[Recorded data]
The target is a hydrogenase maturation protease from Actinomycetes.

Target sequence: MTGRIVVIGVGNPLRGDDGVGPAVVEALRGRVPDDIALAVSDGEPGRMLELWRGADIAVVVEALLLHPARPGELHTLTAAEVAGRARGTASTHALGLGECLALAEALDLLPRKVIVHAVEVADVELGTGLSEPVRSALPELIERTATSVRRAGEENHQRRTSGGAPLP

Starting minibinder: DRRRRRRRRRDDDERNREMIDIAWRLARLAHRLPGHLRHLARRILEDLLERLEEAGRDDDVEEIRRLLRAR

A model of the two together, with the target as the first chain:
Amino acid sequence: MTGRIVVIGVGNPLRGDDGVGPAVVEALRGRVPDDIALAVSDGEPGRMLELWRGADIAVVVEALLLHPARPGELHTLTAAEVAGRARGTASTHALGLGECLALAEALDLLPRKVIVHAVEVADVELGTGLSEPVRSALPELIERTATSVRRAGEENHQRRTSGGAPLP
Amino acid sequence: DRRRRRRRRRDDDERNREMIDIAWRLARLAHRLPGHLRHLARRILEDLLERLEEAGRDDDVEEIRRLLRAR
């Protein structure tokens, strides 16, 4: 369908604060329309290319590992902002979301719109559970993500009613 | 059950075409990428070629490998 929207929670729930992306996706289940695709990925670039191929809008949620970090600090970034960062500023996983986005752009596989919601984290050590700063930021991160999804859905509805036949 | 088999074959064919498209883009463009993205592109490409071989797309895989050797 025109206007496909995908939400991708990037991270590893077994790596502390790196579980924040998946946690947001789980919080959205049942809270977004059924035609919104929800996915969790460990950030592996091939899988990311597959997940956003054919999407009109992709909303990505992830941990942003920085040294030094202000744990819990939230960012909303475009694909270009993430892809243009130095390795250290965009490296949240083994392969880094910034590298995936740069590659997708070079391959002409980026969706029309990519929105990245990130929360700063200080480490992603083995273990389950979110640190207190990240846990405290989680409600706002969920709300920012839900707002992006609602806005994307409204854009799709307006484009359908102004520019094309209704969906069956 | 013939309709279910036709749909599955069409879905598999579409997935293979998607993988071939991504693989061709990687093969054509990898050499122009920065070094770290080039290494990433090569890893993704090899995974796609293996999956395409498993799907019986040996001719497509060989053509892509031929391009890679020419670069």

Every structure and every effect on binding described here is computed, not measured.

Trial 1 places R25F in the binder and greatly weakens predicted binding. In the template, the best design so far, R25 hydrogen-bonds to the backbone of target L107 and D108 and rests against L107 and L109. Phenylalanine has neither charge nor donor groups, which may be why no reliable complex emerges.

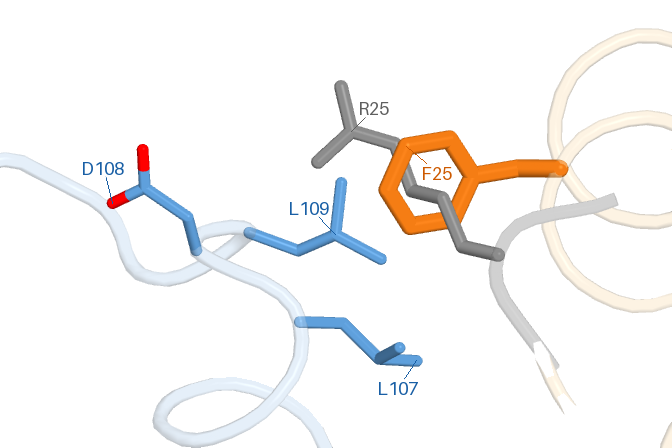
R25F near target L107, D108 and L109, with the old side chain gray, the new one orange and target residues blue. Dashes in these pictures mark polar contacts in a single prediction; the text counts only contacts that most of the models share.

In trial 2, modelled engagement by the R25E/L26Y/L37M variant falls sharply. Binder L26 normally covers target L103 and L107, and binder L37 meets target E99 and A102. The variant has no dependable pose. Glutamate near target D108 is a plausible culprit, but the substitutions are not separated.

-- REQUIREMENT --
Without including any pictures, copy every line above exactly.

-- REPLY --
The target is a hydrogenase maturation protease from Actinomycetes.

Target sequence: MTGRIVVIGVGNPLRGDDGVGPAVVEALRGRVPDDIALAVSDGEPGRMLELWRGADIAVVVEALLLHPARPGELHTLTAAEVAGRARGTASTHALGLGECLALAEALDLLPRKVIVHAVEVADVELGTGLSEPVRSALPELIERTATSVRRAGEENHQRRTSGGAPLP

Starting minibinder: DRRRRRRRRRDDDERNREMIDIAWRLARLAHRLPGHLRHLARRILEDLLERLEEAGRDDDVEEIRRLLRAR

A model of the two together, with the target as the first chain:
Amino acid sequence: MTGRIVVIGVGNPLRGDDGVGPAVVEALRGRVPDDIALAVSDGEPGRMLELWRGADIAVVVEALLLHPARPGELHTLTAAEVAGRARGTASTHALGLGECLALAEALDLLPRKVIVHAVEVADVELGTGLSEPVRSALPELIERTATSVRRAGEENHQRRTSGGAPLP
Amino acid sequence: DRRRRRRRRRDDDERNREMIDIAWRLARLAHRLPGHLRHLARRILEDLLERLEEAGRDDDVEEIRRLLRAR
């Protein structure tokens, strides 16, 4: 369908604060329309290319590992902002979301719109559970993500009613 | 059950075409990428070629490998 929207929670729930992306996706289940695709990925670039191929809008949620970090600090970034960062500023996983986005752009596989919601984290050590700063930021991160999804859905509805036949 | 088999074959064919498209883009463009993205592109490409071989797309895989050797 025109206007496909995908939400991708990037991270590893077994790596502390790196579980924040998946946690947001789980919080959205049942809270977004059924035609919104929800996915969790460990950030592996091939899988990311597959997940956003054919999407009109992709909303990505992830941990942003920085040294030094202000744990819990939230960012909303475009694909270009993430892809243009130095390795250290965009490296949240083994392969880094910034590298995936740069590659997708070079391959002409980026969706029309990519929105990245990130929360700063200080480490992603083995273990389950979110640190207190990240846990405290989680409600706002969920709300920012839900707002992006609602806005994307409204854009799709307006484009359908102004520019094309209704969906069956 | 013939309709279910036709749909599955069409879905598999579409997935293979998607993988071939991504693989061709990687093969054509990898050499122009920065070094770290080039290494990433090569890893993704090899995974796609293996999956395409498993799907019986040996001719497509060989053509892509031929391009890679020419670069």

Every structure and every effect on binding described here is computed, not measured.

Trial 1 places R25F in the binder and greatly weakens predicted binding. In the template, the best design so far, R25 hydrogen-bonds to the backbone of target L107 and D108 and rests against L107 and L109. Phenylalanine has neither charge nor donor groups, which may be why no reliable complex emerges.

R25F near target L107, D108 and L109, with the old side chain gray, the new one orange and target residues blue. Dashes in these pictures mark polar contacts in a single prediction; the text counts only contacts that most of the models share.

In trial 2, modelled engagement by the R25E/L26Y/L37M variant falls sharply. Binder L26 normally covers target L103 and L107, and binder L37 meets target E99 and A102. The variant has no dependable pose. Glutamate near target D108 is a plausible culprit, but the substitutions are not separated.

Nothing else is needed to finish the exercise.